[What you need to do] Take the records below and print them verbatim up to and including the line that carries "Predicted complex (target, then".
++++++
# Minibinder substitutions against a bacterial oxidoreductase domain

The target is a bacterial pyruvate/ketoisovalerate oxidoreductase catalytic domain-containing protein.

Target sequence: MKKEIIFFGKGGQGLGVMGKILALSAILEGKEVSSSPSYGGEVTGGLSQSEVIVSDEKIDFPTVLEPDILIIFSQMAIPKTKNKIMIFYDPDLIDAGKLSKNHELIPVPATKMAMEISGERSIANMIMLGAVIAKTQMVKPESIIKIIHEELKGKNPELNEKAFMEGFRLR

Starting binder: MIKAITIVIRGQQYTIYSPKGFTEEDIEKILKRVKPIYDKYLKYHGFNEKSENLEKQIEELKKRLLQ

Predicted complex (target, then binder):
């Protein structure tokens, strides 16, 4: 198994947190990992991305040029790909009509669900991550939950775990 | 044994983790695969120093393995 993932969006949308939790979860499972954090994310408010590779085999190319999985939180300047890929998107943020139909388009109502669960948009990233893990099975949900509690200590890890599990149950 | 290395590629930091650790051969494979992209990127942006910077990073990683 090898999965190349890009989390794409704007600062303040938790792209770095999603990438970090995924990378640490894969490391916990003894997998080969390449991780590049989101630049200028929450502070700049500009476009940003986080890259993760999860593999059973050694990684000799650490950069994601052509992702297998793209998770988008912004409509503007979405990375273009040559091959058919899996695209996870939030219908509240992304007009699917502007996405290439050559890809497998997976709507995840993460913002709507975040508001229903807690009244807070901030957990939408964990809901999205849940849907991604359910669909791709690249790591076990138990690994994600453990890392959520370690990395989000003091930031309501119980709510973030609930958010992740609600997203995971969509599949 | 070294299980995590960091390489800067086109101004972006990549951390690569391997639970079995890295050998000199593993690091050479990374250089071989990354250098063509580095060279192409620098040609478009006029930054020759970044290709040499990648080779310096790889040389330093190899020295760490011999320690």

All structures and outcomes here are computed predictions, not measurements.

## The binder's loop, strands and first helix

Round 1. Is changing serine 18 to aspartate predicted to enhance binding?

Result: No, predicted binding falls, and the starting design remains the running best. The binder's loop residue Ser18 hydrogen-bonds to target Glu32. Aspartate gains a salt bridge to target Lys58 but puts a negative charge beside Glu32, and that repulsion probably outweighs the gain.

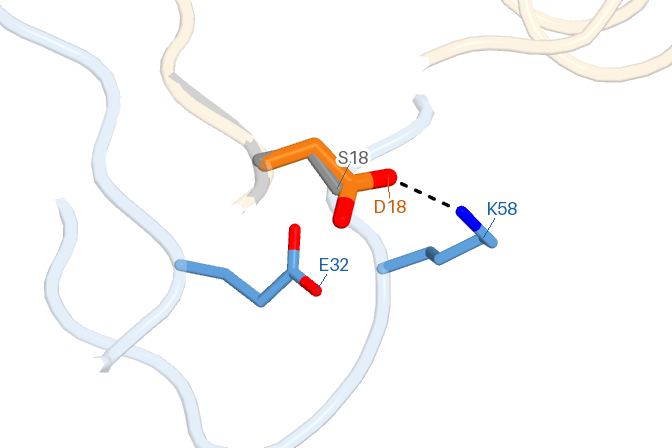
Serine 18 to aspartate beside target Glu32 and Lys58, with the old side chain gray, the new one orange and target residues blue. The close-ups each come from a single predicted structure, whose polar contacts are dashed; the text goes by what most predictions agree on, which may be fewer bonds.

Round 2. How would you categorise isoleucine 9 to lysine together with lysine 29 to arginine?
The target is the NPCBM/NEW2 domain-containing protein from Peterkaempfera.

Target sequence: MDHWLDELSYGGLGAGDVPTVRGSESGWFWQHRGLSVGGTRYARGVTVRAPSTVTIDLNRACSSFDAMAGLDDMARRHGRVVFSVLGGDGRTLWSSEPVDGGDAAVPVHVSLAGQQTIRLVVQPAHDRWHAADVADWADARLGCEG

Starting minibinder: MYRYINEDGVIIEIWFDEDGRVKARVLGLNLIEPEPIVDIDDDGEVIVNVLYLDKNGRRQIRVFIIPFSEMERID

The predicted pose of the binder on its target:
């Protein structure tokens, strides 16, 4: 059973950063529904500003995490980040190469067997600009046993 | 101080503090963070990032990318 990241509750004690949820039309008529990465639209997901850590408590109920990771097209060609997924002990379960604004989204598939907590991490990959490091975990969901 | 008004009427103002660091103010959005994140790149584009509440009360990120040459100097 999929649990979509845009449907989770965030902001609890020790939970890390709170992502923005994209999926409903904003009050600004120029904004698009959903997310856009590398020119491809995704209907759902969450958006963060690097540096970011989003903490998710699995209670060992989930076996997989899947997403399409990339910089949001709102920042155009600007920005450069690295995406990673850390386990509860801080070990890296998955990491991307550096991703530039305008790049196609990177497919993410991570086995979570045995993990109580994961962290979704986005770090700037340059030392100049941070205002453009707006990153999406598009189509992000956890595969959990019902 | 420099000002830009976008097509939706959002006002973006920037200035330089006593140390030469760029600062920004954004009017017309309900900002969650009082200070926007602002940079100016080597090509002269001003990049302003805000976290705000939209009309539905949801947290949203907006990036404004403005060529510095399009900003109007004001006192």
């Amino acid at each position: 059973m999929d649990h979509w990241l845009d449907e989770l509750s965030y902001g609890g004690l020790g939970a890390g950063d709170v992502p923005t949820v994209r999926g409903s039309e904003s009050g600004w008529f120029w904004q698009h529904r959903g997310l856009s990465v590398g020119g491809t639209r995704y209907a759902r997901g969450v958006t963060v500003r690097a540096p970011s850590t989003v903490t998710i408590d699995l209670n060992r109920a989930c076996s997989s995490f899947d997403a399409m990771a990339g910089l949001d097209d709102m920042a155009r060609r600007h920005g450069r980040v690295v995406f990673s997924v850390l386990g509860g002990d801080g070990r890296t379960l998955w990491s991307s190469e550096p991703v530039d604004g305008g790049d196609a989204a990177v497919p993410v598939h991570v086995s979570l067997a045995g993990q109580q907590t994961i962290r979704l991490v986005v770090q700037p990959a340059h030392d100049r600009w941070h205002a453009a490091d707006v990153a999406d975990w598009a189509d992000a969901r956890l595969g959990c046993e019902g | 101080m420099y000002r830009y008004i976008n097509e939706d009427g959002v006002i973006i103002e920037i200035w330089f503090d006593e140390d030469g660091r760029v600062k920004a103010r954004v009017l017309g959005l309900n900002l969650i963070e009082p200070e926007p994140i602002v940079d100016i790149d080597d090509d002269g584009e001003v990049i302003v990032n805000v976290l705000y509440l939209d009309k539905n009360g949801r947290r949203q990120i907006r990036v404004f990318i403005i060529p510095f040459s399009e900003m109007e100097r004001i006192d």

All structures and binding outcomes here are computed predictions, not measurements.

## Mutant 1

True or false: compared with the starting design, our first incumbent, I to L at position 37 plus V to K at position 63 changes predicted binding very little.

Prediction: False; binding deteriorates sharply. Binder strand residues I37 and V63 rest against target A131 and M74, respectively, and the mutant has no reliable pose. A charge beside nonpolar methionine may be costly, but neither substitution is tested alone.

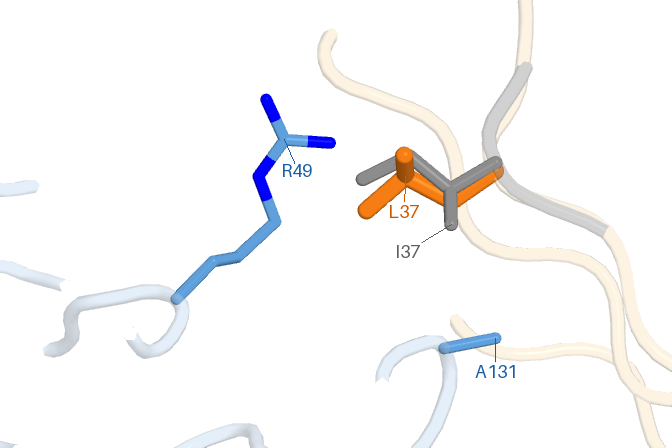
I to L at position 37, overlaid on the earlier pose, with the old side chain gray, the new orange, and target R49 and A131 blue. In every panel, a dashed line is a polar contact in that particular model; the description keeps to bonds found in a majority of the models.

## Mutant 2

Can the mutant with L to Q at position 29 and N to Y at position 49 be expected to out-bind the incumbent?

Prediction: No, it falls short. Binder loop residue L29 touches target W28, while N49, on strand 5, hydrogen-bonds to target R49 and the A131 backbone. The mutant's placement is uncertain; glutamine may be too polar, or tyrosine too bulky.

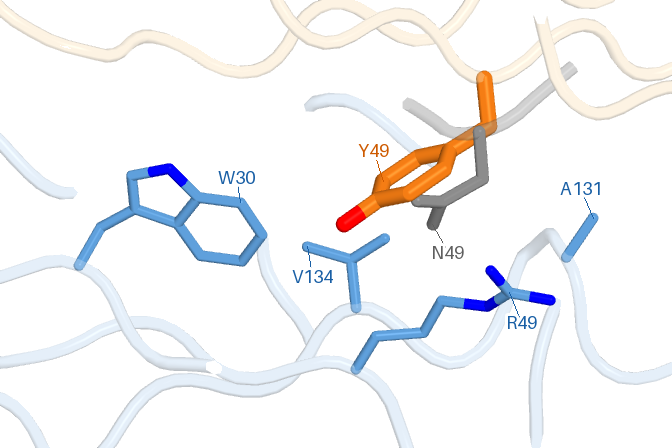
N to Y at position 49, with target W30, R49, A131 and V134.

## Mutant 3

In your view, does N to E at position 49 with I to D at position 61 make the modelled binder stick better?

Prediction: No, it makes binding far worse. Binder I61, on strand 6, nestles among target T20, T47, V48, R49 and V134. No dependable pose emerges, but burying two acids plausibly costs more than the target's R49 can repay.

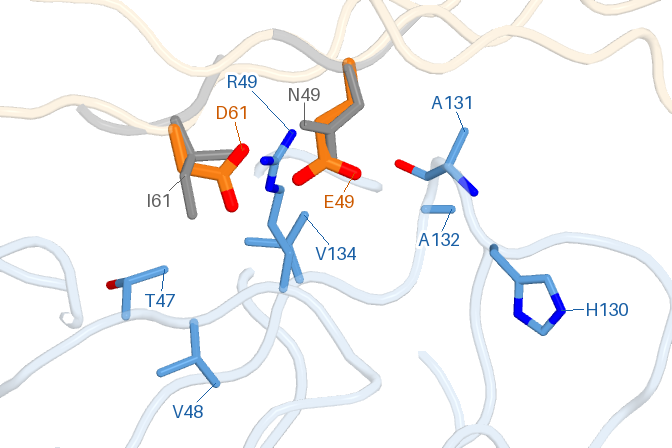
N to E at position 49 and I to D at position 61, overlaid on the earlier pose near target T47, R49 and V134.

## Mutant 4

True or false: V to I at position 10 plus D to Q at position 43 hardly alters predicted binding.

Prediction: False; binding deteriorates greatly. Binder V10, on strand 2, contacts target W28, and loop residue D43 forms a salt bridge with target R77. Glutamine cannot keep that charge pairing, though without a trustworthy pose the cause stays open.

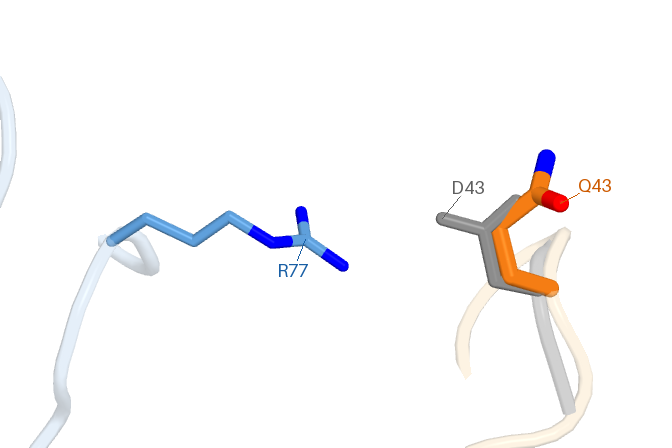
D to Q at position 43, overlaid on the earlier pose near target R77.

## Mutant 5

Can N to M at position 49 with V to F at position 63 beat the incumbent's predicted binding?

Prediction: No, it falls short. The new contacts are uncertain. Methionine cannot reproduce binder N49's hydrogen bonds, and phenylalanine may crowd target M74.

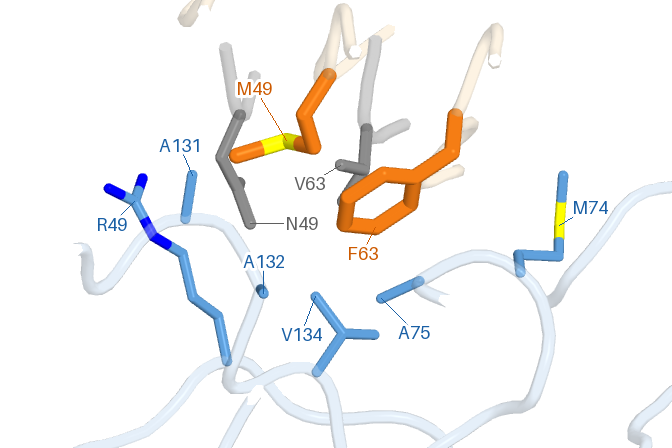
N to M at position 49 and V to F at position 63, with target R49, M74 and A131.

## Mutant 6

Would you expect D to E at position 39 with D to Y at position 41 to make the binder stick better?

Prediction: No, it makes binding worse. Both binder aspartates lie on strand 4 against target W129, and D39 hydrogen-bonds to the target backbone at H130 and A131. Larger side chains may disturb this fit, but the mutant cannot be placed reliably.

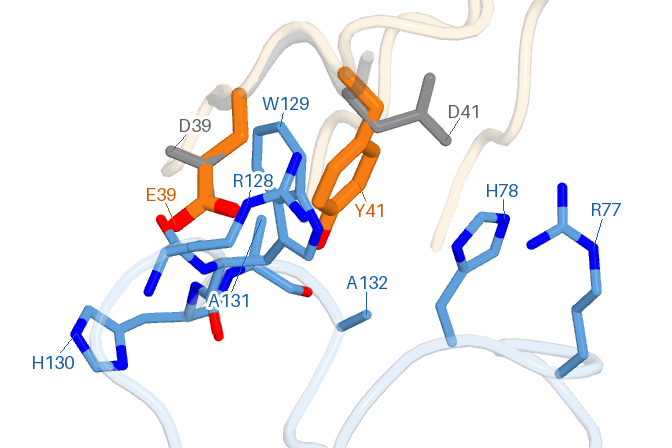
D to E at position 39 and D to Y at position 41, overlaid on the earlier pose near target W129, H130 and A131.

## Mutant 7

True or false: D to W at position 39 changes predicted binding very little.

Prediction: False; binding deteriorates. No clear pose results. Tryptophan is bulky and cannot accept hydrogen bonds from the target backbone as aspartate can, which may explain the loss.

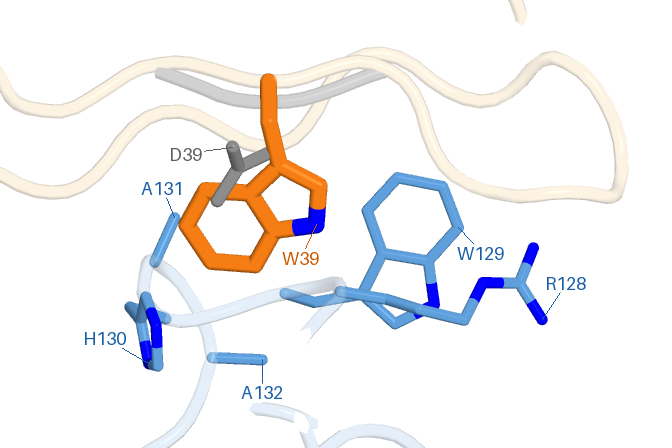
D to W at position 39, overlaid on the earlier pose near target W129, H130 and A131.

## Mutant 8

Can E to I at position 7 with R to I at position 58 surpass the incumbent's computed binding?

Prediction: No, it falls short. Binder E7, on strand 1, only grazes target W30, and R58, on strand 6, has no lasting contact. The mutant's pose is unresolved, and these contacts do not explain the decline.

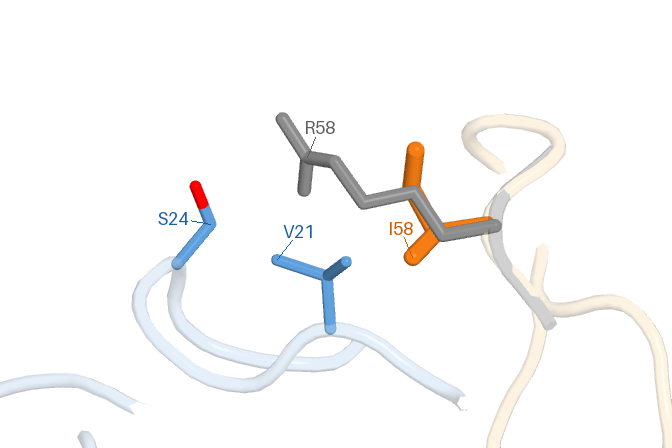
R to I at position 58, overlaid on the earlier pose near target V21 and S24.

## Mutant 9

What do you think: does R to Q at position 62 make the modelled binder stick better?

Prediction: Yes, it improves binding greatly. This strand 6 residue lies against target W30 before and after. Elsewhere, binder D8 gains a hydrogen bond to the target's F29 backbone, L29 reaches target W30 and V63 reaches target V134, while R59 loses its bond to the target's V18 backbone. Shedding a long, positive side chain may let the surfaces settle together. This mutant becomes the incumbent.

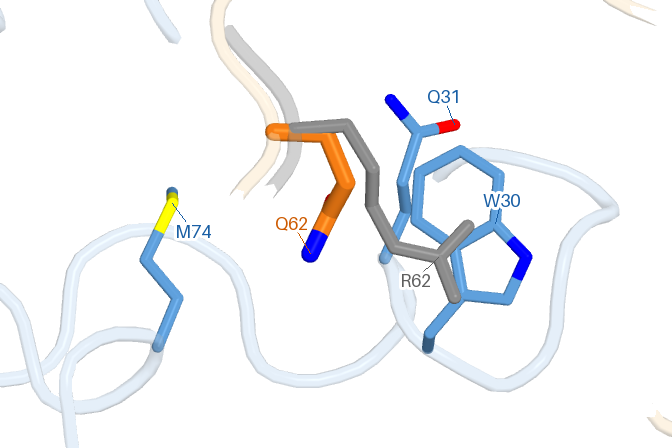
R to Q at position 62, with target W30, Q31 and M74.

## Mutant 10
++++++
[Problem solution]
# Minibinder substitutions against a bacterial oxidoreductase domain

The target is a bacterial pyruvate/ketoisovalerate oxidoreductase catalytic domain-containing protein.

Target sequence: MKKEIIFFGKGGQGLGVMGKILALSAILEGKEVSSSPSYGGEVTGGLSQSEVIVSDEKIDFPTVLEPDILIIFSQMAIPKTKNKIMIFYDPDLIDAGKLSKNHELIPVPATKMAMEISGERSIANMIMLGAVIAKTQMVKPESIIKIIHEELKGKNPELNEKAFMEGFRLR

Starting binder: MIKAITIVIRGQQYTIYSPKGFTEEDIEKILKRVKPIYDKYLKYHGFNEKSENLEKQIEELKKRLLQ

Predicted complex (target, then binder):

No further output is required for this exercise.